Nenhum prédio desabou, não se partiram vidros, não se desenraizaram árvores, mas quem ouviu o estrondo, sem tempo para refletir, acreditou que alguma coisa ruíra, e tal houve que na alucinação do terror viu a terra fender-se em bocas escancaradas, de onde saíam labaredas.
Havia poucos dias que uma bomba, atirada para um café, tinha produzido umas poucas de vítimas, e a polícia já deitara a mão a perigosos bombistas, andando no encalço de outros por igual perigosos. Recrudescera a febre destruidora dos inimigos da sociedade, começando a formar-se o pânico na população.

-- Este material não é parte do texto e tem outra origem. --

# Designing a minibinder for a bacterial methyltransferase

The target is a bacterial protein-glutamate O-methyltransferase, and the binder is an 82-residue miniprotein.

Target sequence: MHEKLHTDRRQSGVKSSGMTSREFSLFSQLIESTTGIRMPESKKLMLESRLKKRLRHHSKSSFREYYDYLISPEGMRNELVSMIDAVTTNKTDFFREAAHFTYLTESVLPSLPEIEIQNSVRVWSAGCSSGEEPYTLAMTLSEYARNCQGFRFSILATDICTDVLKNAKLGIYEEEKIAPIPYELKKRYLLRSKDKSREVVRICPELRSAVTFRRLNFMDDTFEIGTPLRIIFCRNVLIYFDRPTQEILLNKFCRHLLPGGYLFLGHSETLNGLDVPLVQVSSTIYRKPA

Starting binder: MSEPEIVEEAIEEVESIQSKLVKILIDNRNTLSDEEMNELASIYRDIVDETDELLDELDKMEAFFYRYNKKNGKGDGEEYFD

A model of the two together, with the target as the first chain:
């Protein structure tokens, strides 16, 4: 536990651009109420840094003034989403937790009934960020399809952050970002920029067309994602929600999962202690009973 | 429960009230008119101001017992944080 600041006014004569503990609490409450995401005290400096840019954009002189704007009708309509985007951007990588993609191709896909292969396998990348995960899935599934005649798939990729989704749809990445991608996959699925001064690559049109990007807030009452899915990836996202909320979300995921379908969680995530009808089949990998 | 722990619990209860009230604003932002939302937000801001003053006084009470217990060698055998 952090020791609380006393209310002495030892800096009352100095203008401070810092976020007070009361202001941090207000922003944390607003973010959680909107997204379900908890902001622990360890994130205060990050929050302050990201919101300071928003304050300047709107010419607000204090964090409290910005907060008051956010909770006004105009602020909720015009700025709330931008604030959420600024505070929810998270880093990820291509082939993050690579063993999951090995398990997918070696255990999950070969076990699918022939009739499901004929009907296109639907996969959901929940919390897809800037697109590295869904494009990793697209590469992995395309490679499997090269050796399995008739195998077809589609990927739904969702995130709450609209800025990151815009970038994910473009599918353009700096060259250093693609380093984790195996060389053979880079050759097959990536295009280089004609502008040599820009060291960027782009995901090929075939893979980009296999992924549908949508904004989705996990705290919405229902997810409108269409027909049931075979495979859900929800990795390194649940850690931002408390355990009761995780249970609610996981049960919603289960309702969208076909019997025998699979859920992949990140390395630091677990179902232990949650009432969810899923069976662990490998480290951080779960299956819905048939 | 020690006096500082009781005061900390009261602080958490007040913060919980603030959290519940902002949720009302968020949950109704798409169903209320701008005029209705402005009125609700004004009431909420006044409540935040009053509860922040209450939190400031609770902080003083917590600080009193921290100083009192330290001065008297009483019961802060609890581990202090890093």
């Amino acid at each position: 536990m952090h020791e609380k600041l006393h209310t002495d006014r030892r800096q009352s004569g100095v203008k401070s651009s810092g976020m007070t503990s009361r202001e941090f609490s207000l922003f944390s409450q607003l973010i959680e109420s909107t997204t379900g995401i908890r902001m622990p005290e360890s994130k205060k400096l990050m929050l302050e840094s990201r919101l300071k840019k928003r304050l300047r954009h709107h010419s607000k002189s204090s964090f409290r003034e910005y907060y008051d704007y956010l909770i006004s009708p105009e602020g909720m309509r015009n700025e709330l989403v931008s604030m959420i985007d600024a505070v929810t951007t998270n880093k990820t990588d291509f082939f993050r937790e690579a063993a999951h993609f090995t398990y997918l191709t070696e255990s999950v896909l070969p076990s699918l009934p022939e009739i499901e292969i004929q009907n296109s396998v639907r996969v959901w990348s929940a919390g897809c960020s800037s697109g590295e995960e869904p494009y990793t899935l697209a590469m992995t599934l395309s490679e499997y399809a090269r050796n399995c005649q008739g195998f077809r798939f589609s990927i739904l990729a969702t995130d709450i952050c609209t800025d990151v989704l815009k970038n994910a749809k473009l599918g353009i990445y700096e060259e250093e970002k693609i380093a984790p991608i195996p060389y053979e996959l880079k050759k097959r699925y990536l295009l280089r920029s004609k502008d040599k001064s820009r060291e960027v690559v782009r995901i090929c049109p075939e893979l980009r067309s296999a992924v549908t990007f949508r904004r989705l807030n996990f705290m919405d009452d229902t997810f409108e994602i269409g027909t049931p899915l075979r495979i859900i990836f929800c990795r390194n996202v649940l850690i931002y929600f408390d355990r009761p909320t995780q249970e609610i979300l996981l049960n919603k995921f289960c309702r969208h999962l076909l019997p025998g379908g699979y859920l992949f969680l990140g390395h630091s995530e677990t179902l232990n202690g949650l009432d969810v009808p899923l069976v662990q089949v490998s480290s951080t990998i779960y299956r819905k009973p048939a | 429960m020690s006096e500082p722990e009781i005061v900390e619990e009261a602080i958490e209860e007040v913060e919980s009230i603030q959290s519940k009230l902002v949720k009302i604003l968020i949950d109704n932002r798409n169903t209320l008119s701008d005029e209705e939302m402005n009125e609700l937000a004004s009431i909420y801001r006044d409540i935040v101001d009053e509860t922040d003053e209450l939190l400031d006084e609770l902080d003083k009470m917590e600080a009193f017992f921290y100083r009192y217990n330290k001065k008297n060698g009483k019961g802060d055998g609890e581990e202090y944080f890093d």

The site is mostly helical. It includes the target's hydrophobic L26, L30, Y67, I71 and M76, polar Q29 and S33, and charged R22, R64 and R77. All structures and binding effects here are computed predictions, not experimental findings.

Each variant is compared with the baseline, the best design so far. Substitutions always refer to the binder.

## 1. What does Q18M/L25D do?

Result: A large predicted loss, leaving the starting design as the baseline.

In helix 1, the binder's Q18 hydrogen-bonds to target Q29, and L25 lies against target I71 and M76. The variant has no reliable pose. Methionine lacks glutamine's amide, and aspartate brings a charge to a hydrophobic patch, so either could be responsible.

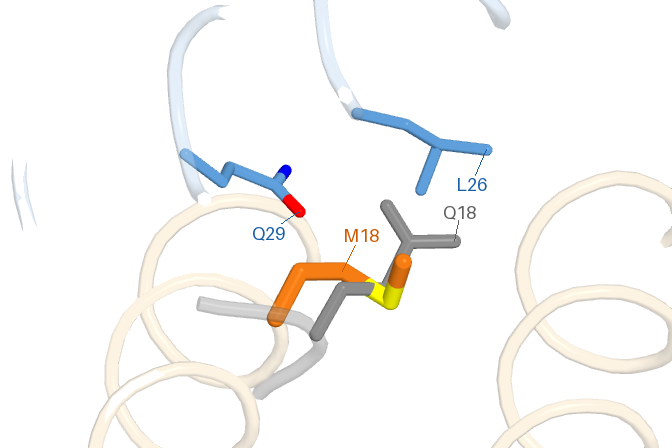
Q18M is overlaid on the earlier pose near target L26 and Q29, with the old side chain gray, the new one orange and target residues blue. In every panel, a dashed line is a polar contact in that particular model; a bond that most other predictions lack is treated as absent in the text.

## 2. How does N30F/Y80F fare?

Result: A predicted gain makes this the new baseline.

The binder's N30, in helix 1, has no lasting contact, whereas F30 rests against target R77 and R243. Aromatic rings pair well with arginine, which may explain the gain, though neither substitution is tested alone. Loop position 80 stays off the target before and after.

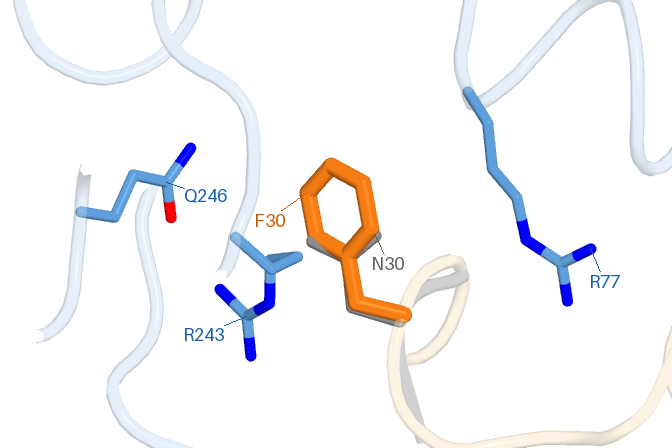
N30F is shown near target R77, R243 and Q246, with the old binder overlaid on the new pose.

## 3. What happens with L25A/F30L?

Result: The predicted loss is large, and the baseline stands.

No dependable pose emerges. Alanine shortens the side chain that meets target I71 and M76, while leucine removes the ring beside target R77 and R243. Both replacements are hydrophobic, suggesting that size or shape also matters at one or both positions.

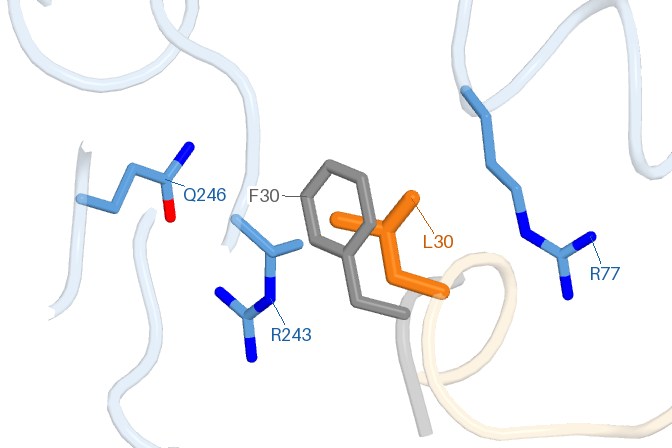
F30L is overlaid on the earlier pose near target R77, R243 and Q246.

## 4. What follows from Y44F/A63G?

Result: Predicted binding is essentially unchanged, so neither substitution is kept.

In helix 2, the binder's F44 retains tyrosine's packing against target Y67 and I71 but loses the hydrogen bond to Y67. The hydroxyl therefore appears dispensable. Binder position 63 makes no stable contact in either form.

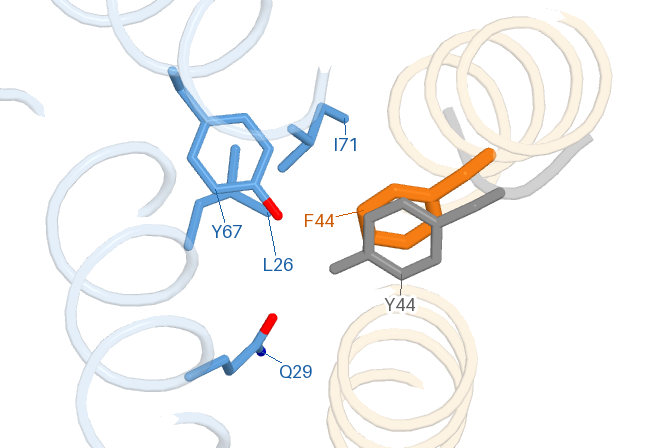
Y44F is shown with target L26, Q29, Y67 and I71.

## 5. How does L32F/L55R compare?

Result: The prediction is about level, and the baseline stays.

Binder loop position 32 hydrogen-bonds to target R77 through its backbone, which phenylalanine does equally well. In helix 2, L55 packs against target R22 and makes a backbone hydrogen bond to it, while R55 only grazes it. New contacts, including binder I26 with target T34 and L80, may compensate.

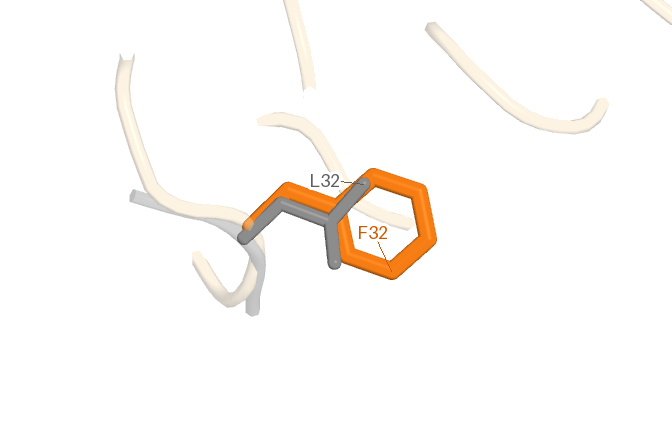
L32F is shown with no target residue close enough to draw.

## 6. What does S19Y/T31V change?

Um polícia correu para o único mictório que havia no pequeno jardim, a apitar, e toda, a gente o foi seguindo, instintivamente, estacando quando ele parou, segurando pelas costas um galego, que nem tempo tivera para se compor, e fazia esforços desesperados para não sair em jeitos de ofender a moral.
— Está preso!
Houve uma dificuldade enorme para evitar que o povo linchasse o facínora, pois que, embora ali não houvesse o menor sinal de explosão, era certo para toda aquela gente, e era certíssimo para o polícia, que fora aquele galego quem atirara a bomba.
Quem havia de ser, senão aquele malvado?
Por ali não havia ninguém com ares e modos de bombista, não passara ninguém que suscitasse a suspeita de ser um terrível nivelador social.
Quem sabe?
Talvez aquele galego não fosse, como inculcava, um pobre diabo vindo da Galiza para aqui ganhar honradamente a sua vida, mas sim um legionário disfarçado, um autêntico anarquista já com prática de tais proezas.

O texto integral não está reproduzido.